Understanding the Person
A journalist for Esquire magazine, Richardson spent years researching the communities that exist in the hidden parts of the internet, producing articles about people “plagued by genuine concerns about an apocalyptic future”. To reveal “the making” of his subject, Richardson first reviews Mangione’s extensive reading. We learn that “[when] he was arrested, Luigi had a list of nearly three hundred titles on Goodreads”. Their content ranged from climate change to masculinity, along with a “focus on his own self-improvement, both physical and mental”. Additionally, Richardson sifts through his correspondence with online personalities and authors as well as his many posts on social media. These primary sources, meant to paint a portrait of Mangione, instead present him as an unclear character. Richardson attempts to explain this by suggesting that “Luigi’s mystery, in fact, is what gives him a little of that old deceiver’s charm”. Here, as elsewhere, Richardson attempts to cast his subject in archetypal terms.
Mangione is deeply anxious about the world around him, one where ‘change is rapid whether we like it or not’
Interpreting the Incident
As for “the meaning” of the title, Richardson uses as a clue three words – “postpone”, “deny” and “depose”, etched on the bullets left behind at the crime scene. These are the terms sometimes used by medical insurers to deny coverage. He looks at the evidence Mangione suffered from a chronic back condition, which might have provided motive for an attack, but discovers no confirmation; instead, what significance there is seems to rest in Mangione’s philosophical dread about the world around him, one where “everything is accelerating whether we like it or not, moving rapidly to the edge”; a world where the general belief seems to be that AI is going to eventually either take control, or destroy us, or both.
Missing Pieces
Notably missing from the book are interviews with the key individuals. Richardson asked, of course, but did not anticipate access to Mangione himself. And his relatives stated explicitly that they had decided against speaking to the press in prior to the trial. Another glaring gap is any detailed data about the victim, Thompson, though we learn that under his leadership, from 2021 to 2023, UHC profits increased by 33%.
Ambiguous Findings
By the conclusion, the audience has no clear understanding of Mangione’s character or what might have motivated his alleged crimes.
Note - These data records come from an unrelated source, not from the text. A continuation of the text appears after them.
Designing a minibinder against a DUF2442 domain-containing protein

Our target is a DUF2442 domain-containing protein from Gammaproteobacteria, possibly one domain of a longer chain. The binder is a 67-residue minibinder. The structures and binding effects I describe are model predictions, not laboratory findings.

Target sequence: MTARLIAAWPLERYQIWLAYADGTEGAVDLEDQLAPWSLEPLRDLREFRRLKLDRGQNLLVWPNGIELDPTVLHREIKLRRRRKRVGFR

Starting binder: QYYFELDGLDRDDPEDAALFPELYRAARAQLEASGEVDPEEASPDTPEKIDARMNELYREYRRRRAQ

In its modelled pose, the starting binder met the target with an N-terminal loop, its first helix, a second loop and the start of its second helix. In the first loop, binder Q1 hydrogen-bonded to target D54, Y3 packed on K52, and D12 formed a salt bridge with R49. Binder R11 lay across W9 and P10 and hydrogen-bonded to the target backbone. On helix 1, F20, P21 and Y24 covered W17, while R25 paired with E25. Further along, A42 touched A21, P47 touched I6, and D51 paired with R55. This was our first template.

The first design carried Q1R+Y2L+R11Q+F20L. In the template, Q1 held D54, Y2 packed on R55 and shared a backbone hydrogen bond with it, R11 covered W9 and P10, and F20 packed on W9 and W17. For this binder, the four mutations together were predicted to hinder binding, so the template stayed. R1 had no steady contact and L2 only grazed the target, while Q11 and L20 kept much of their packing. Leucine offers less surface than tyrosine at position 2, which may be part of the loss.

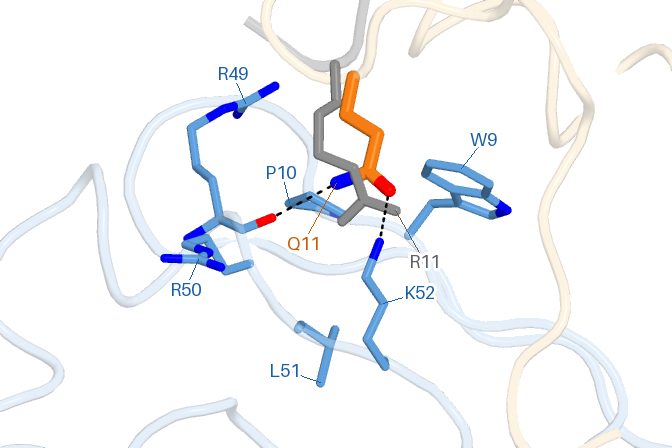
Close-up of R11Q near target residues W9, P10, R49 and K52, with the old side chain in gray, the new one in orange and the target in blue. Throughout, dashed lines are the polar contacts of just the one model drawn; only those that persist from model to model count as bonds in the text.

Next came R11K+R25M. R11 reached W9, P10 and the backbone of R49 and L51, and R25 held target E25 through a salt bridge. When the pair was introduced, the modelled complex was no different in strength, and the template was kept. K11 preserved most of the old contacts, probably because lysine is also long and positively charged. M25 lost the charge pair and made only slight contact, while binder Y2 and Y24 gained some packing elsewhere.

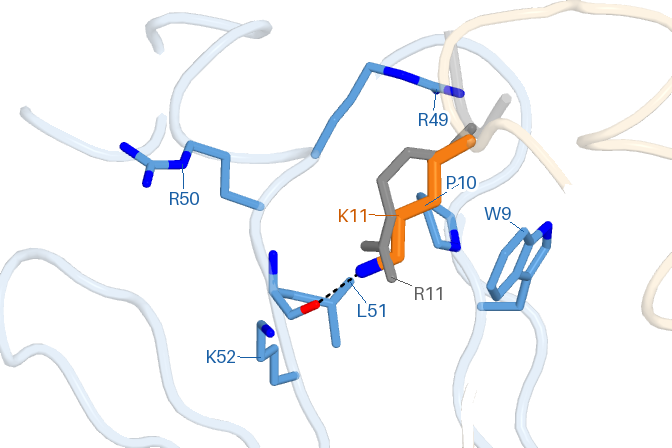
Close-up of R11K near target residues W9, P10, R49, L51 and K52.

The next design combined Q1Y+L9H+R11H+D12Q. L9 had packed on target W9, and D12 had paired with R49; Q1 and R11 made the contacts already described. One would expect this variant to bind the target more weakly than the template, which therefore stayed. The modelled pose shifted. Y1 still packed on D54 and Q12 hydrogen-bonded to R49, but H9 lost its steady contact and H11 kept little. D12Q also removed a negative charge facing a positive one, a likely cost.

Worse still, Richardson’s apparent empathy for him gives the reader the disturbing feeling of having been privy to a subtle approval of an assassination. In the book’s final lines, Richardson delivers his mythical interpretation: “We’ve entered a time of fables, the insane ruler, the beast in the labyrinth and the emperor without clothes.” In that tale “Robin Hoods come with a beautiful promise … They arrive in periods of unrest, when the population is in pain and everything is confusing anymore.”
One thing is certain: as Mangione’s defence team continues in its attempts have accusations that could lead to the ultimate sentence dismissed, any mention of fables, folk heroes, champions or villains will not be allowed in court in defence of this attractive individual with a “jawline … and lips … out of a Caravaggio painting” soon to be on trial for murder.